Other customers for data centres include business and government – some of the biggest are US financial firms (Goldman Sachs, JPMorgan, etc.) and government and defence contractors, plus corporates like Netflix, Zoom, Epic Games, Tencent.
The Long Game in Data Centres
AI server demand is doubling every year. Power is the new bottleneck for data centres. That makes it hard to enter the market.
It is amazing – here we are worrying about share prices on a daily basis – meanwhile, the companies we are worrying about are building out infrastructure on 10, 20, 50-year horizons. They simply couldn’t care about the share price today. Maybe we shouldn’t either. The Man in the Moon, objective, obvious recommendation, is “Buy on weakness for the long term”.

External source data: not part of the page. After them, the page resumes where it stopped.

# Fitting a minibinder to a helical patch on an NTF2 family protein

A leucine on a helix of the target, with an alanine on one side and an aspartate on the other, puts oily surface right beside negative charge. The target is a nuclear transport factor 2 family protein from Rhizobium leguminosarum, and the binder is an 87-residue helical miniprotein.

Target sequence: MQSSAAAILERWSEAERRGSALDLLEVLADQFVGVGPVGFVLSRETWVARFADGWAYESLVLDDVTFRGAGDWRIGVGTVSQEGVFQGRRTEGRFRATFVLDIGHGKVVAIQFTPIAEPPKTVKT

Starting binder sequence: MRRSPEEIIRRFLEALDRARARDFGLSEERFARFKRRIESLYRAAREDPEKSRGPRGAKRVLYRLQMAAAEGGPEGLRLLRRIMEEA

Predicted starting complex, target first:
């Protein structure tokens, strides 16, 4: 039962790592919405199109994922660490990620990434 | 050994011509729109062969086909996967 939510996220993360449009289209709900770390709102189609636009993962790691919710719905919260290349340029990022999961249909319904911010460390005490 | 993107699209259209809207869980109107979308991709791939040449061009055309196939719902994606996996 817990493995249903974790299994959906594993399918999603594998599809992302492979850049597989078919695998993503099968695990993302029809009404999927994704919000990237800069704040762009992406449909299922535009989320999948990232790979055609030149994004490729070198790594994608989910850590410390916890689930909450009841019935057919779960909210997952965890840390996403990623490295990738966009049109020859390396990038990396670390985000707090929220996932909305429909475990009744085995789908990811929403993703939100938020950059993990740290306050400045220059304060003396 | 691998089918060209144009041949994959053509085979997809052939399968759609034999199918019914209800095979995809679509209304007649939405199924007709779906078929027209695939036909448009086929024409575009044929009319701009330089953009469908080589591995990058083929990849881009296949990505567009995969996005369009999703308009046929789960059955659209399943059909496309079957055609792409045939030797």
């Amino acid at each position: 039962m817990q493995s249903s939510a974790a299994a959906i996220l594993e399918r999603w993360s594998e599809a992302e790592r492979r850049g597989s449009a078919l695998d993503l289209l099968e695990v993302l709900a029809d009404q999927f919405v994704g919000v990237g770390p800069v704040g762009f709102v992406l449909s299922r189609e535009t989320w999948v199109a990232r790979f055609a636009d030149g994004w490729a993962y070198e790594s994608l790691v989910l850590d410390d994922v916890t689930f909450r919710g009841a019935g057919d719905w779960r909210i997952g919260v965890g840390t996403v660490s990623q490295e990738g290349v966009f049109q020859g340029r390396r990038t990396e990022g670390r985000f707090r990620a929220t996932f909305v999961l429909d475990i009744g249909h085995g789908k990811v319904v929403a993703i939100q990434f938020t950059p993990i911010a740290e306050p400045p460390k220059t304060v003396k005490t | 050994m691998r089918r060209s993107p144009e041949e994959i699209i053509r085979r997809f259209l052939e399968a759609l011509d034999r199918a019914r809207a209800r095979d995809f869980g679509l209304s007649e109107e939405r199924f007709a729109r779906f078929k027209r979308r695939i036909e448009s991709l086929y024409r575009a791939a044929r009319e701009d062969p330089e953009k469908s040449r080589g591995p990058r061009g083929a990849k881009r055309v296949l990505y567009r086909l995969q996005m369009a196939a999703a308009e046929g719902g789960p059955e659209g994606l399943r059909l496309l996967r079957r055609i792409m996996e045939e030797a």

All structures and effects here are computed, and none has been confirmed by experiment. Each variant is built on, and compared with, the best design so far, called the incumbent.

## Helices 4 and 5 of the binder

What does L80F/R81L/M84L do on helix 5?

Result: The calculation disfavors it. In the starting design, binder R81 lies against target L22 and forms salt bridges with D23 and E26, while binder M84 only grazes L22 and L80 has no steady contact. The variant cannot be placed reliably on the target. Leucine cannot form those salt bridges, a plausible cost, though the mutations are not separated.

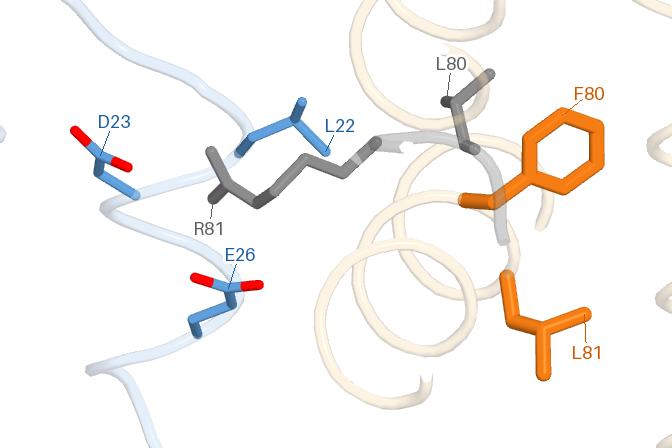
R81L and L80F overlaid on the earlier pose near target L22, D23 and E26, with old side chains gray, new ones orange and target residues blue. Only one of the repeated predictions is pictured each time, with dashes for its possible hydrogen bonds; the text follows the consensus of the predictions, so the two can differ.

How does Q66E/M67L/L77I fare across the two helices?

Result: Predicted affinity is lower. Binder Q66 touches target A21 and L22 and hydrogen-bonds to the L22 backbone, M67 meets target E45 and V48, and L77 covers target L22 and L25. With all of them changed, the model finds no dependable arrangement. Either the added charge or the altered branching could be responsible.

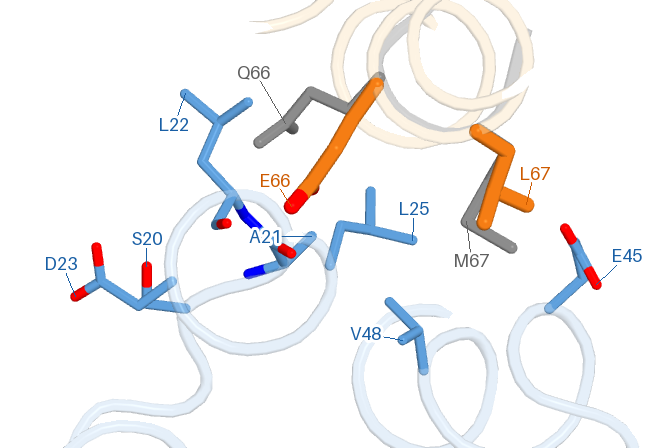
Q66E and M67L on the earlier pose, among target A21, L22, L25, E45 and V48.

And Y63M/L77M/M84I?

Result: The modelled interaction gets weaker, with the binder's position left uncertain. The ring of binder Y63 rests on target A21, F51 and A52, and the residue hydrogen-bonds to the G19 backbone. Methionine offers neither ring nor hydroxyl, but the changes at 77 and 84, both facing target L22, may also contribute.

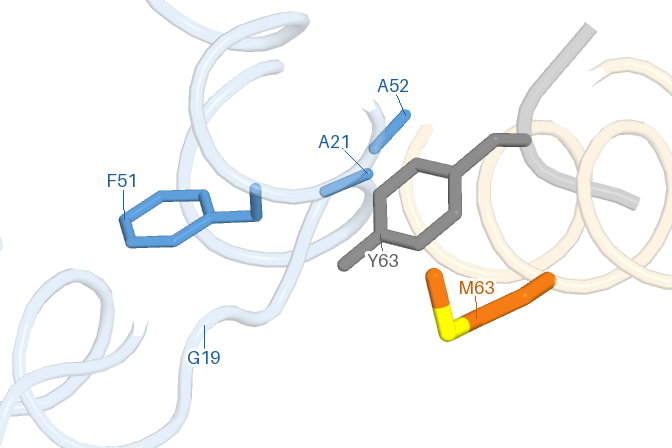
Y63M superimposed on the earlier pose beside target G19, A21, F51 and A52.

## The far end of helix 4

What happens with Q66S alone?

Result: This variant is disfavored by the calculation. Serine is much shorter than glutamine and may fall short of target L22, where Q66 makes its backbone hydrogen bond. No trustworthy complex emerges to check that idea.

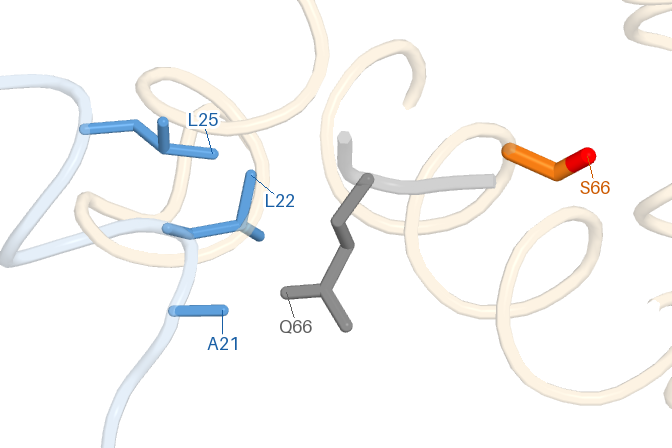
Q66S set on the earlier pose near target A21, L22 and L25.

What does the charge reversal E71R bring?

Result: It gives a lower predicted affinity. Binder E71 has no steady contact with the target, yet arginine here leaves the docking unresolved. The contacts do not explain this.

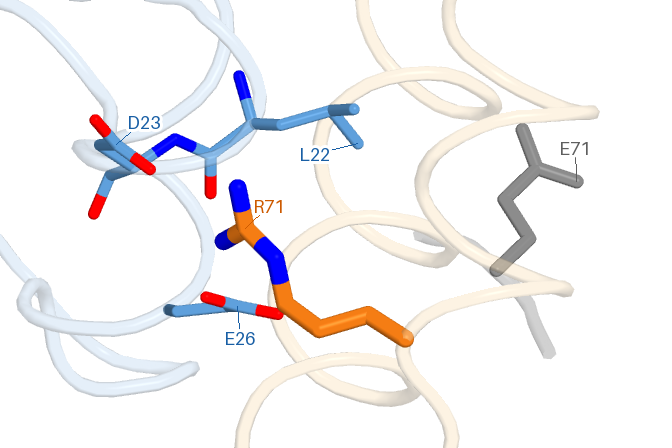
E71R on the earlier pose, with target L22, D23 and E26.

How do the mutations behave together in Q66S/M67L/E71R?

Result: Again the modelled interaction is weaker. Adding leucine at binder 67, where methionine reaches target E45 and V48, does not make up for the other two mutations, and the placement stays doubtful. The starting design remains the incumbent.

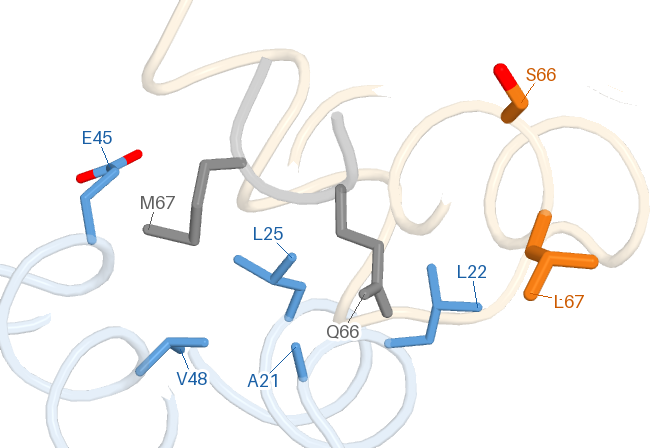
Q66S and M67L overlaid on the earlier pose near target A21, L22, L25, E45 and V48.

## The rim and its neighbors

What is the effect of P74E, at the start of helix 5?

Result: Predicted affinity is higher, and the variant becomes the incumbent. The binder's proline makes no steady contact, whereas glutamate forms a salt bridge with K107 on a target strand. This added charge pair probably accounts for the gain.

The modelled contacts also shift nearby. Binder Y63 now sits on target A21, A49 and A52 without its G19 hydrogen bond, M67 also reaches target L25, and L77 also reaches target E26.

GMG and NXT are the best data centre exposures in Australia and, as such, offer two “AI plays”. Which is why we hold GMG and NXT in the Marcus Today Growth Portfolio.
Get the Full Picture
Find out how GMG and NXT fit into our Growth Portfolio and why data centres are one of the most powerful long-term growth stories.
AI Summary of Data Centre Exposures on the ASX
NextDC (ASX: NXT)
- Overview: Australia’s largest listed pure-play data centre operator.

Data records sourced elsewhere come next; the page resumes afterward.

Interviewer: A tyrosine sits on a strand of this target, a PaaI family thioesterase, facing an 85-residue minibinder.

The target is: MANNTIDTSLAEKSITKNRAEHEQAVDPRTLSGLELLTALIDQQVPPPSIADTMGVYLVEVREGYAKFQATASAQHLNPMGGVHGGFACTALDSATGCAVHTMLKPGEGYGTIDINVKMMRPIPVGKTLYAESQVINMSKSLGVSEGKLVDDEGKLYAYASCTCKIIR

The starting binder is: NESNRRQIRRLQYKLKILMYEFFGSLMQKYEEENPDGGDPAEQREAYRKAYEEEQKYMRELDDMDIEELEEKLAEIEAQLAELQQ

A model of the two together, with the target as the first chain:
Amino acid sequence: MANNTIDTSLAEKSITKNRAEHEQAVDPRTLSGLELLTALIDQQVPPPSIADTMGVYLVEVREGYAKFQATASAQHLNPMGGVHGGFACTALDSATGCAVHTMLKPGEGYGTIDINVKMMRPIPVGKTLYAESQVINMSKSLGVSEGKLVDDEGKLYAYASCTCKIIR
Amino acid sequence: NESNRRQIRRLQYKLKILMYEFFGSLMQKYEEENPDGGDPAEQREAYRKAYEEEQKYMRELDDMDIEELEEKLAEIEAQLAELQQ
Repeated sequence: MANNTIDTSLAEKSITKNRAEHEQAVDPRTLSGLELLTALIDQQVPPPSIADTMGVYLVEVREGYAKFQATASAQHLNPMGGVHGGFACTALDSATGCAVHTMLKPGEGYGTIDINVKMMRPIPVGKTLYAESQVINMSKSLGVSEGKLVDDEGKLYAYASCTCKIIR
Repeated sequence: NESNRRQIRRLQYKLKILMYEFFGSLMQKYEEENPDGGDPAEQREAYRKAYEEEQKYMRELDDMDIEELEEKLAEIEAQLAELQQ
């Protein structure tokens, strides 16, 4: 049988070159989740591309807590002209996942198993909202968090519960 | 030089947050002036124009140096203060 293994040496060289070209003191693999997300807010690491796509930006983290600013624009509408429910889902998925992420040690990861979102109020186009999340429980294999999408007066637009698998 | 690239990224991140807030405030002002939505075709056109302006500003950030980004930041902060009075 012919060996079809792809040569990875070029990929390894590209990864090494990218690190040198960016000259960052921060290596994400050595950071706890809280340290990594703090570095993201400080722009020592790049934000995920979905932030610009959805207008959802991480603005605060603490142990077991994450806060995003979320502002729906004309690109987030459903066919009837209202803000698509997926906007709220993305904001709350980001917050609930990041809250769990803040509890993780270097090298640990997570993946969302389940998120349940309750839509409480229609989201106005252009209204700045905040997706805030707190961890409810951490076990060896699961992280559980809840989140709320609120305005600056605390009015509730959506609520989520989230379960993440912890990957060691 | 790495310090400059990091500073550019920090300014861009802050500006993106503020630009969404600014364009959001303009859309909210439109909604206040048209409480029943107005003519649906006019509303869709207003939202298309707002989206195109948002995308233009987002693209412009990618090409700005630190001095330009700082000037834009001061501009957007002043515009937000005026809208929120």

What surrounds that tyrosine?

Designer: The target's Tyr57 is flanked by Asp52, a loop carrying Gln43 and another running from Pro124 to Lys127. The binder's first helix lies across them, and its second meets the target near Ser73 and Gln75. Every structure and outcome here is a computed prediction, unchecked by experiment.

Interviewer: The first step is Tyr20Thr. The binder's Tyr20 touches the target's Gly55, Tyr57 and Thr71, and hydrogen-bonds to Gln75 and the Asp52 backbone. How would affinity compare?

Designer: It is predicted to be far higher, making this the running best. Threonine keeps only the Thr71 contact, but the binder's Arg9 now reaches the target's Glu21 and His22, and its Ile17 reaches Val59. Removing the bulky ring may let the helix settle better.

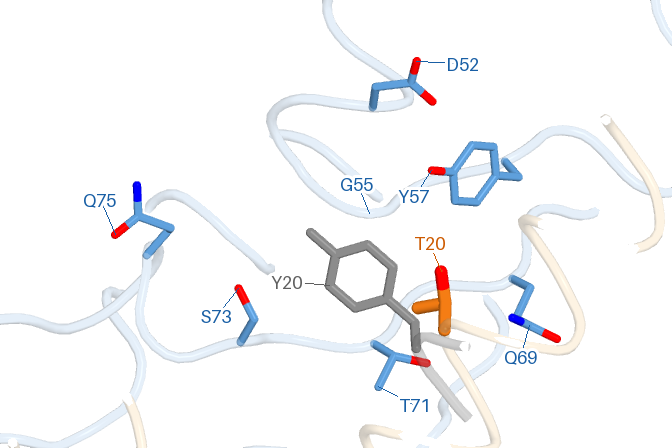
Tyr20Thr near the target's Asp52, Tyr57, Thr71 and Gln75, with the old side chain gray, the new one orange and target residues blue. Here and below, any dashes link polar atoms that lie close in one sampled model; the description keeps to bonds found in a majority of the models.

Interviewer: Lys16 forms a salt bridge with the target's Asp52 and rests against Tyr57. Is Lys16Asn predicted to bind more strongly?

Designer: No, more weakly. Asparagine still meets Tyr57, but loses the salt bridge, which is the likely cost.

- As of 2024, operates 13 data centres across major cities including Sydney, Melbourne, Brisbane, Perth, and Canberra.
- Raised AUD 1.32 billion in 2024 to accelerate expansion in Sydney and Melbourne.
Goodman Group (ASX: GMG)
- Overview: Industrial REIT pivoting aggressively into the data centre sector.
- Working on a AUD 10 billion data centre development program, backed by a massive AUD 4 billion equity raise.
- Knight Frank explicitly cites Goodman as a key ASX player to capture data centre growth.
Infratil (ASX: IFT)
- Overview: Infrastructure investor with diversified holdings.
- Owns 48% of CDC Data Centres, the largest private data centre operator in Australia and New Zealand.
- CDC is expanding rapidly, valued at ~AUD 17 billion after major institutional investments.
Macquarie Technology Group (ASX: MAQ)
- Overview: Formerly Macquarie Telecom Group – provides telecoms, cloud, colocation, and data centre services.
- Operates five Intellicentre data centres in Sydney and Canberra, and is building the AI-ready IC3 Super West facility.
- Its facilities are certified under the federal government’s strategic hosting framework.